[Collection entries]
↓

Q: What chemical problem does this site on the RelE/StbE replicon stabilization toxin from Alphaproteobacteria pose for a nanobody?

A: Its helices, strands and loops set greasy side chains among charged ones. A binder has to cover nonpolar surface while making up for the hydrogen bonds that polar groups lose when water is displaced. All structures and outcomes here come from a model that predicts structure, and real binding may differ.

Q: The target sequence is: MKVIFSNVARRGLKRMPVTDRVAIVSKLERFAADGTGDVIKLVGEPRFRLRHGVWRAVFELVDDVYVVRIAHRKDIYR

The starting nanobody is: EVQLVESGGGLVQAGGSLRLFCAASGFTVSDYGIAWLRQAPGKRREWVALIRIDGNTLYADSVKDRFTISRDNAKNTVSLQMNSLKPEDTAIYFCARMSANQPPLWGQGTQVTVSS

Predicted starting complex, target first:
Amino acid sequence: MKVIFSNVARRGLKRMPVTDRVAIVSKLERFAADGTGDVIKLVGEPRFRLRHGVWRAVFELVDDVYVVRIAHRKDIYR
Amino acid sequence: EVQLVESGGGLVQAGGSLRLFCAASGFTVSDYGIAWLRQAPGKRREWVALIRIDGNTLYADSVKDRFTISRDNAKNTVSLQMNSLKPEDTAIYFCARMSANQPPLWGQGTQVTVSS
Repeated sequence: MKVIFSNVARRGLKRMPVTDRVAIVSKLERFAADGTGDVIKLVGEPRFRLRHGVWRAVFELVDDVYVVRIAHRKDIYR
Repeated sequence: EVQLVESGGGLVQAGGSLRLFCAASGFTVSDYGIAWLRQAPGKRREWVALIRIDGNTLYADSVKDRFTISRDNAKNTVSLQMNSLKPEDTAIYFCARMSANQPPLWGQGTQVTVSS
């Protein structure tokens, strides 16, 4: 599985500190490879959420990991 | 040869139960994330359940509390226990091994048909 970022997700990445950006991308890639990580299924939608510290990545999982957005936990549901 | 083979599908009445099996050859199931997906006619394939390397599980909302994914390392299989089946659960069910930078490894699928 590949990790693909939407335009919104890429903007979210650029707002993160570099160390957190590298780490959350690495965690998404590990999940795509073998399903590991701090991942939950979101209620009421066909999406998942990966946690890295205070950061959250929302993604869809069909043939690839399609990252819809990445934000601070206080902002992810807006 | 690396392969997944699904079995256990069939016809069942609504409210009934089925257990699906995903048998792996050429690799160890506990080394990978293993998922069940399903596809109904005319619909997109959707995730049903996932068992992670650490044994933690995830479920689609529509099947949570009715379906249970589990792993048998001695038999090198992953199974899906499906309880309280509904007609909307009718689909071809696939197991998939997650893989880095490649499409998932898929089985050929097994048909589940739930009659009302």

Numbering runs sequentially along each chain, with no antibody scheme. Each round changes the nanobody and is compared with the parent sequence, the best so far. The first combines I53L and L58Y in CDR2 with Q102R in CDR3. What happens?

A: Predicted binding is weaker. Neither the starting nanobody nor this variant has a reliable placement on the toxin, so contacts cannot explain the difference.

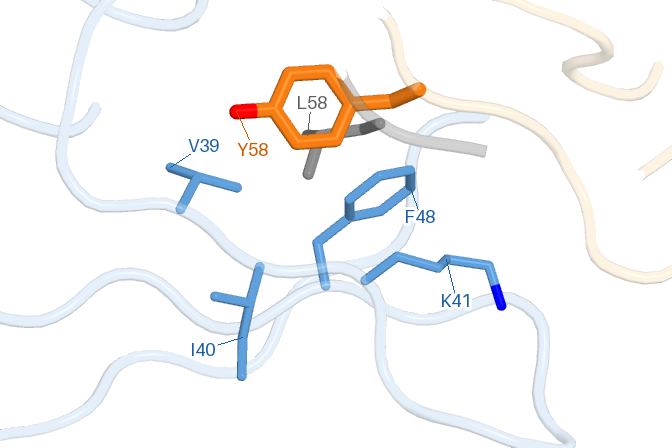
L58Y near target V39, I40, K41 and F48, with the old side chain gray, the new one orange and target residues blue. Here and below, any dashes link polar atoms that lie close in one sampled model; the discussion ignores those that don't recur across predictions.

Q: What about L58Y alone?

↑

What the task requires
What is needed here is each line above set down word for word, minus the images.

Written solution
Q: What chemical problem does this site on the RelE/StbE replicon stabilization toxin from Alphaproteobacteria pose for a nanobody?

A: Its helices, strands and loops set greasy side chains among charged ones. A binder has to cover nonpolar surface while making up for the hydrogen bonds that polar groups lose when water is displaced. All structures and outcomes here come from a model that predicts structure, and real binding may differ.

Q: The target sequence is: MKVIFSNVARRGLKRMPVTDRVAIVSKLERFAADGTGDVIKLVGEPRFRLRHGVWRAVFELVDDVYVVRIAHRKDIYR

The starting nanobody is: EVQLVESGGGLVQAGGSLRLFCAASGFTVSDYGIAWLRQAPGKRREWVALIRIDGNTLYADSVKDRFTISRDNAKNTVSLQMNSLKPEDTAIYFCARMSANQPPLWGQGTQVTVSS

Predicted starting complex, target first:
Amino acid sequence: MKVIFSNVARRGLKRMPVTDRVAIVSKLERFAADGTGDVIKLVGEPRFRLRHGVWRAVFELVDDVYVVRIAHRKDIYR
Amino acid sequence: EVQLVESGGGLVQAGGSLRLFCAASGFTVSDYGIAWLRQAPGKRREWVALIRIDGNTLYADSVKDRFTISRDNAKNTVSLQMNSLKPEDTAIYFCARMSANQPPLWGQGTQVTVSS
Repeated sequence: MKVIFSNVARRGLKRMPVTDRVAIVSKLERFAADGTGDVIKLVGEPRFRLRHGVWRAVFELVDDVYVVRIAHRKDIYR
Repeated sequence: EVQLVESGGGLVQAGGSLRLFCAASGFTVSDYGIAWLRQAPGKRREWVALIRIDGNTLYADSVKDRFTISRDNAKNTVSLQMNSLKPEDTAIYFCARMSANQPPLWGQGTQVTVSS
């Protein structure tokens, strides 16, 4: 599985500190490879959420990991 | 040869139960994330359940509390226990091994048909 970022997700990445950006991308890639990580299924939608510290990545999982957005936990549901 | 083979599908009445099996050859199931997906006619394939390397599980909302994914390392299989089946659960069910930078490894699928 590949990790693909939407335009919104890429903007979210650029707002993160570099160390957190590298780490959350690495965690998404590990999940795509073998399903590991701090991942939950979101209620009421066909999406998942990966946690890295205070950061959250929302993604869809069909043939690839399609990252819809990445934000601070206080902002992810807006 | 690396392969997944699904079995256990069939016809069942609504409210009934089925257990699906995903048998792996050429690799160890506990080394990978293993998922069940399903596809109904005319619909997109959707995730049903996932068992992670650490044994933690995830479920689609529509099947949570009715379906249970589990792993048998001695038999090198992953199974899906499906309880309280509904007609909307009718689909071809696939197991998939997650893989880095490649499409998932898929089985050929097994048909589940739930009659009302």

Numbering runs sequentially along each chain, with no antibody scheme. Each round changes the nanobody and is compared with the parent sequence, the best so far. The first combines I53L and L58Y in CDR2 with Q102R in CDR3. What happens?

A: Predicted binding is weaker. Neither the starting nanobody nor this variant has a reliable placement on the toxin, so contacts cannot explain the difference.

L58Y near target V39, I40, K41 and F48, with the old side chain gray, the new one orange and target residues blue. Here and below, any dashes link polar atoms that lie close in one sampled model; the discussion ignores those that don't recur across predictions.

Q: What about L58Y alone?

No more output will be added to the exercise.